Seorang pengacara yang mewakili anggota keluarga mengatakan mereka tidak fokus pada pembalasan.
“Keluarga sangat sedih dan bingung,” kata Joe Cheshire, pengacara yang mewakili keluarga korban. “Mereka diliputi kesedihan… Anda tidak dapat menemukan orang yang akan mengatakan hal buruk tentang ketiga pemuda itu.”
FBI sedang melakukan apa yang disebutnya “penyelidikan pendahuluan paralel” terhadap penyelidikan pembunuhan untuk menentukan apakah ada undang-undang federal yang dilanggar, termasuk undang-undang kejahatan rasial.
Jaksa Wilayah Durham Roger Echols mengatakan setelah sidang bahwa dia tidak memperkirakan akan mengajukan tuntutan negara bagian tambahan terhadap Hicks, namun kantornya bekerja sama dengan penyelidikan federal.
“Jika memang pantas bagi pemerintah AS untuk mengajukan tuntutan (tambahan), kami mendukung hal itu,” kata Echols.
Untuk mendukung hukuman mati berdasarkan undang-undang Carolina Utara, jaksa harus menunjukkan dugaan kejahatan Hicks memiliki faktor yang memberatkan — dalam kasus ini, salah satu pembunuhan dilakukan pada pembunuhan kedua, dan bahwa tindakan kekerasan dilakukan pada tindakan kedua. kekerasan.
Surat perintah penggeledahan termasuk selusin senjata api yang ditemukan dari unit apartemen yang ditempati Hicks bersama istrinya, selain pistol yang dia bawa ketika dia menyerahkan diri setelah penembakan.
Hicks, yang menganggur dan mengambil kelas community college untuk menjadi pengacara, memposting secara online bahwa dia adalah seorang ateis dan pendukung setia hak Amandemen Kedua untuk memanggul senjata.

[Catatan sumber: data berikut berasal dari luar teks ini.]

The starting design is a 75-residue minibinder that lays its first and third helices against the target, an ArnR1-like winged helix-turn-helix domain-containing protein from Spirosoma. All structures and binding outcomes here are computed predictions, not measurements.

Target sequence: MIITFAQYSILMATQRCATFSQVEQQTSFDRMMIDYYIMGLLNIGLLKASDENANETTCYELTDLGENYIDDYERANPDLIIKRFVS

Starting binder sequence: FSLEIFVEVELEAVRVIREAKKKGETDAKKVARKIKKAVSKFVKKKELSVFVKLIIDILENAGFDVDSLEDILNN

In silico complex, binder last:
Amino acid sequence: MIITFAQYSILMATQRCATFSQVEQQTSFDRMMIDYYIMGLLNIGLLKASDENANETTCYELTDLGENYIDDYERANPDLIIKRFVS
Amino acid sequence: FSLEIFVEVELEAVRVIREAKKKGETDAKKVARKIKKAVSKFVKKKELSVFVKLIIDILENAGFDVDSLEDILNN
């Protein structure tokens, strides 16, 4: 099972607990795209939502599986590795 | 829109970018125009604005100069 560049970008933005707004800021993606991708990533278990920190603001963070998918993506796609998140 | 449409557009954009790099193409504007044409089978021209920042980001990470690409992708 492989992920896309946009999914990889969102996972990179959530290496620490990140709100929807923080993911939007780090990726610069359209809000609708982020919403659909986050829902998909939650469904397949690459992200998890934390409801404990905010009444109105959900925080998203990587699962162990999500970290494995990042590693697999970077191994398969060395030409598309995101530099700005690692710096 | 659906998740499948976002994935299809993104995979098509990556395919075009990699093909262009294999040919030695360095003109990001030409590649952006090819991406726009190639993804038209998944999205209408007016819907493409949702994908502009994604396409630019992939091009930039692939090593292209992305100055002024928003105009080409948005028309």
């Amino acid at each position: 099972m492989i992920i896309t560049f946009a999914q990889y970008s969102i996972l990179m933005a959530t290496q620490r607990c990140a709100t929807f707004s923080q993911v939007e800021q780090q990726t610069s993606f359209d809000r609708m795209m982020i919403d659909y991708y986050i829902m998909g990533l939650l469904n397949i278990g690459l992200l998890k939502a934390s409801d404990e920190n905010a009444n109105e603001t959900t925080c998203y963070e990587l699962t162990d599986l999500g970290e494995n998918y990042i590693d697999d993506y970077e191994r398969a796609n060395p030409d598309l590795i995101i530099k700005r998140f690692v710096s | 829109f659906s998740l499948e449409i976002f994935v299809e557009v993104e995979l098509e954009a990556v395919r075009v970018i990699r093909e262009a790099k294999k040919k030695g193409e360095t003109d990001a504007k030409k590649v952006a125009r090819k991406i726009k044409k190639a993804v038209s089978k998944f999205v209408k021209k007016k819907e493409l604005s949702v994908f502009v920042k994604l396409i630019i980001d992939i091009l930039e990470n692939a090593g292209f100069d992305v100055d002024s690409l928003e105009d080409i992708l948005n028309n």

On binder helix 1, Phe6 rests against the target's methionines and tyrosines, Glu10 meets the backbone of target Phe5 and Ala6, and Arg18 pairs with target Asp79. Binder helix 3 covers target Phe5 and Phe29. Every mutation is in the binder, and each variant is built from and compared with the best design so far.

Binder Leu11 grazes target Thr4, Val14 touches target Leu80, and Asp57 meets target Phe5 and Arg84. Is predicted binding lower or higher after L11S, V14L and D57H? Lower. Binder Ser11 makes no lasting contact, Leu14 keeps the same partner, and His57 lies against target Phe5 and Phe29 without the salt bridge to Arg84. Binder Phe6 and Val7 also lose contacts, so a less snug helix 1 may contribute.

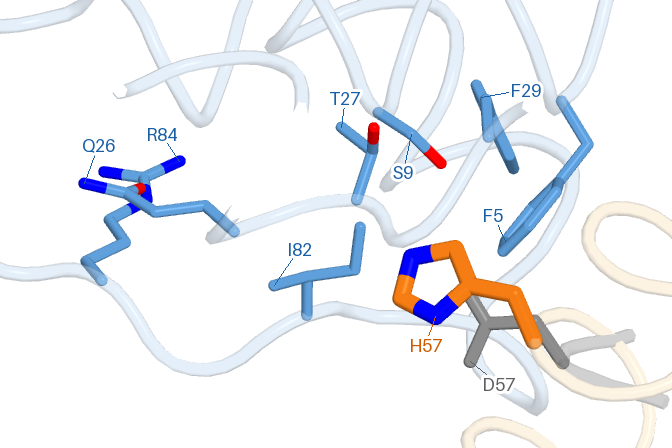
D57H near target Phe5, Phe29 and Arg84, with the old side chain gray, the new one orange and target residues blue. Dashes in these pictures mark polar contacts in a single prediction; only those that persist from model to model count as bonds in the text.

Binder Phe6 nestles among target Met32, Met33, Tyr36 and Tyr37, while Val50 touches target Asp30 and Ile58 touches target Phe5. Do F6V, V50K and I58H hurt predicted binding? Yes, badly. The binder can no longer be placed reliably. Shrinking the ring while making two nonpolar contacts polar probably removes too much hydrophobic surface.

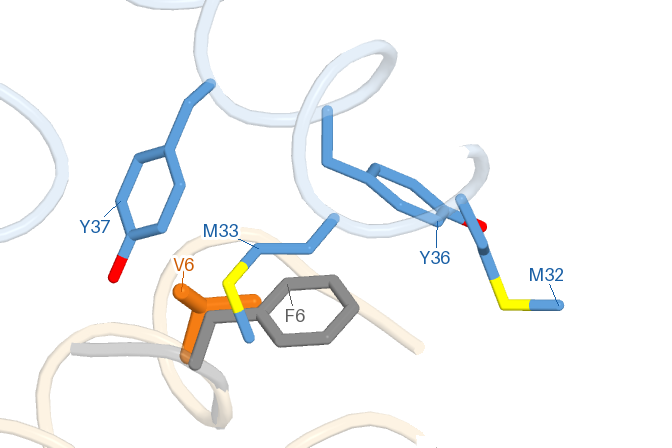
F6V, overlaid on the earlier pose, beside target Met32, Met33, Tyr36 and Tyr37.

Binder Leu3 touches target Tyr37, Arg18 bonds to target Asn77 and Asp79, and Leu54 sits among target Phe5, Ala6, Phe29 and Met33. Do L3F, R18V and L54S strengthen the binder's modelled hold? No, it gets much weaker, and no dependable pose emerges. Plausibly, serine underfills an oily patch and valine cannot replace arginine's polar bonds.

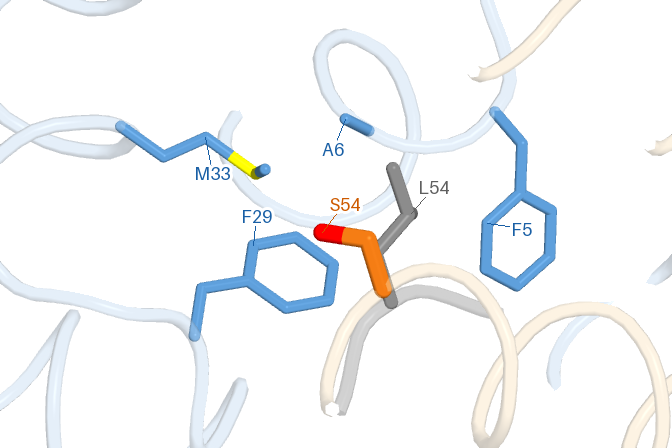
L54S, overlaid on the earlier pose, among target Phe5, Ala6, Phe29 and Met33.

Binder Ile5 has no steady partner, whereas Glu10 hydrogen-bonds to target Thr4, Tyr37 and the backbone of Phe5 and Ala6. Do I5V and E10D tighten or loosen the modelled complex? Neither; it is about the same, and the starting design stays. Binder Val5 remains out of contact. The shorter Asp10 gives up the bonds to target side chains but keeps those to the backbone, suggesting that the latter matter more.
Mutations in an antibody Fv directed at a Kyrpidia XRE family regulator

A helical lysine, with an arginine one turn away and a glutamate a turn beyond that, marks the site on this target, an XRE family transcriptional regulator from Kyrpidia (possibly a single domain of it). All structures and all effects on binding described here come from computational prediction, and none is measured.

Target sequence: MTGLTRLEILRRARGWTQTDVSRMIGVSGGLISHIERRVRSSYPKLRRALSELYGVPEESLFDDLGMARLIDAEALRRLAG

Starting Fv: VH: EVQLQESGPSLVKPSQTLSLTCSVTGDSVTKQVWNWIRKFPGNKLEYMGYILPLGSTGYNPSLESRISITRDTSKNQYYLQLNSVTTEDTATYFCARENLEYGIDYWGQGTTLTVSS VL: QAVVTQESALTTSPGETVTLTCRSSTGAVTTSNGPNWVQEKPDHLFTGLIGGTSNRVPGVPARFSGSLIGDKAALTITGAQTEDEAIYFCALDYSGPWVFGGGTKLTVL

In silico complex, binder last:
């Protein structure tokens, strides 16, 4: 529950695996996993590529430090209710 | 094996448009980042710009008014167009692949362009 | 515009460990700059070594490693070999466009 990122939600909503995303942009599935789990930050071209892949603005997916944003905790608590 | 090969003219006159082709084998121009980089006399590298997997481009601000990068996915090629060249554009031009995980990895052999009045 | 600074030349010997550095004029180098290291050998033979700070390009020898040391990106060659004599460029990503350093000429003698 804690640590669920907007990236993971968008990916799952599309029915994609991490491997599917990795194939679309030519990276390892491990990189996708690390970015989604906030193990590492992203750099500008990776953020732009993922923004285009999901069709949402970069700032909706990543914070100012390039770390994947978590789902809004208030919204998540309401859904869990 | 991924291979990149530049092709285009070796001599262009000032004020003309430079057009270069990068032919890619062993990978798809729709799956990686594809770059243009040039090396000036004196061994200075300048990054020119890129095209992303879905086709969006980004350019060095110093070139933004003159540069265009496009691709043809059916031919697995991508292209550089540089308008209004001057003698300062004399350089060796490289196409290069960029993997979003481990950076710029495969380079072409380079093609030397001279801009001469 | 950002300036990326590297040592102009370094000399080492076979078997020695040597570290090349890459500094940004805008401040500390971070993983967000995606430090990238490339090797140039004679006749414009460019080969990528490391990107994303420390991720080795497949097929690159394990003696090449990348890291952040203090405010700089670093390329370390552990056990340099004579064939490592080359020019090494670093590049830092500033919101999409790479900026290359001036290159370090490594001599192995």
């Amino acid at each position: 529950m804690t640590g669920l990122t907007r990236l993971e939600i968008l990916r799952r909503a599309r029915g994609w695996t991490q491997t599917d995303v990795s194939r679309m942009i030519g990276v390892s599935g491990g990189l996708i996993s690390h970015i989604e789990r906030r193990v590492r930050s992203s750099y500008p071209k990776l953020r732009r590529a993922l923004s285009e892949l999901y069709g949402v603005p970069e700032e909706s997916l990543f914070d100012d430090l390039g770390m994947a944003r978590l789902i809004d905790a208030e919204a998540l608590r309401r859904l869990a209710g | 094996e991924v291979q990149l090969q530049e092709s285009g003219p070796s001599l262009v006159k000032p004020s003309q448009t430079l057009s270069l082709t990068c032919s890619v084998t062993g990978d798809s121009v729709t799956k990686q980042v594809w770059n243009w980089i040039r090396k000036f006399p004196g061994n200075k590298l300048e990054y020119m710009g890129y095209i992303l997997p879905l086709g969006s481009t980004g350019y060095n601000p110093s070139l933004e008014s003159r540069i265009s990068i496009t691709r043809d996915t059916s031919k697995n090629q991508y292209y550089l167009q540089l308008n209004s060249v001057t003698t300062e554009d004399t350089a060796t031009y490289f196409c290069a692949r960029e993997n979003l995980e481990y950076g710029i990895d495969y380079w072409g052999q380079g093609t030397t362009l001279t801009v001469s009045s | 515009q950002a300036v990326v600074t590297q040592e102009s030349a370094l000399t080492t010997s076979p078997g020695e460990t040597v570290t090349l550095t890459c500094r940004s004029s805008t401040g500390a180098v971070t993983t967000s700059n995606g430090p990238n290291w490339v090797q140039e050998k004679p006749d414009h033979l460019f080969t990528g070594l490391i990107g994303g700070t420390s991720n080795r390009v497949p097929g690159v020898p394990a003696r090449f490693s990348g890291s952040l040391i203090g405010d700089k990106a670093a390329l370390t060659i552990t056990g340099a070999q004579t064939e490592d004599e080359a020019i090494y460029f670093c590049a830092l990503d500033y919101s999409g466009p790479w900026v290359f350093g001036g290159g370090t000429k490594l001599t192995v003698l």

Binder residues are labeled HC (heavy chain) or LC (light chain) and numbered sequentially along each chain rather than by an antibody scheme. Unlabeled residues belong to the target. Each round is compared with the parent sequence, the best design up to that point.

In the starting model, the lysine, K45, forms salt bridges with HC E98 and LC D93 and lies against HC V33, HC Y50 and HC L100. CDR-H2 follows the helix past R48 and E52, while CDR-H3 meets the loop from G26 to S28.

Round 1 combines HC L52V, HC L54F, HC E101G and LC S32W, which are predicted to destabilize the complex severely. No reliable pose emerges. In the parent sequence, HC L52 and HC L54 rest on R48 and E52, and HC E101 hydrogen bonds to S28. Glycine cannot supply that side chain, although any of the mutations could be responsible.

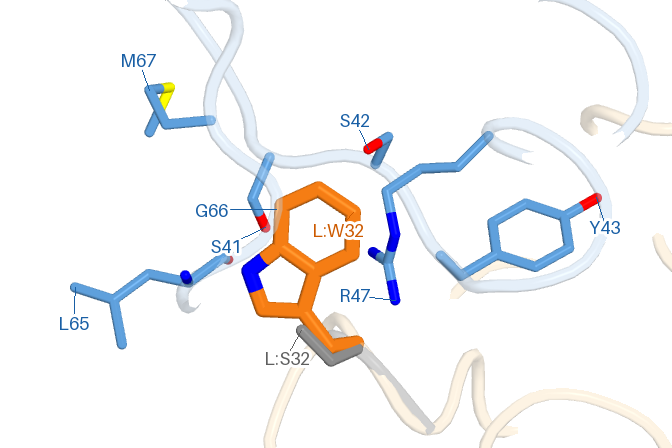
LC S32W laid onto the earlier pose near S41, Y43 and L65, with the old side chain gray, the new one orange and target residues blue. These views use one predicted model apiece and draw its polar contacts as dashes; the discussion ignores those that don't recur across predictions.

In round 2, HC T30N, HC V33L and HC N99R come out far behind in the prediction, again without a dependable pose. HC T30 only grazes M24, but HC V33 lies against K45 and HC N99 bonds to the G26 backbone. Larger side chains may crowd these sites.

Tetangga menggambarkannya sebagai orang yang pemarah dan sering mengkonfrontasinya tentang parkir atau musik keras, terkadang dengan pistol di pinggulnya. Postingan media sosialnya sering membahas senjata api, termasuk foto pistol kaliber .38 yang diposting. Dia memiliki izin negara yang mengizinkan dia membawa senjata api tersembunyi secara legal.
Hicks ditahan di penjara negara bagian di Raleigh menunggu persidangan.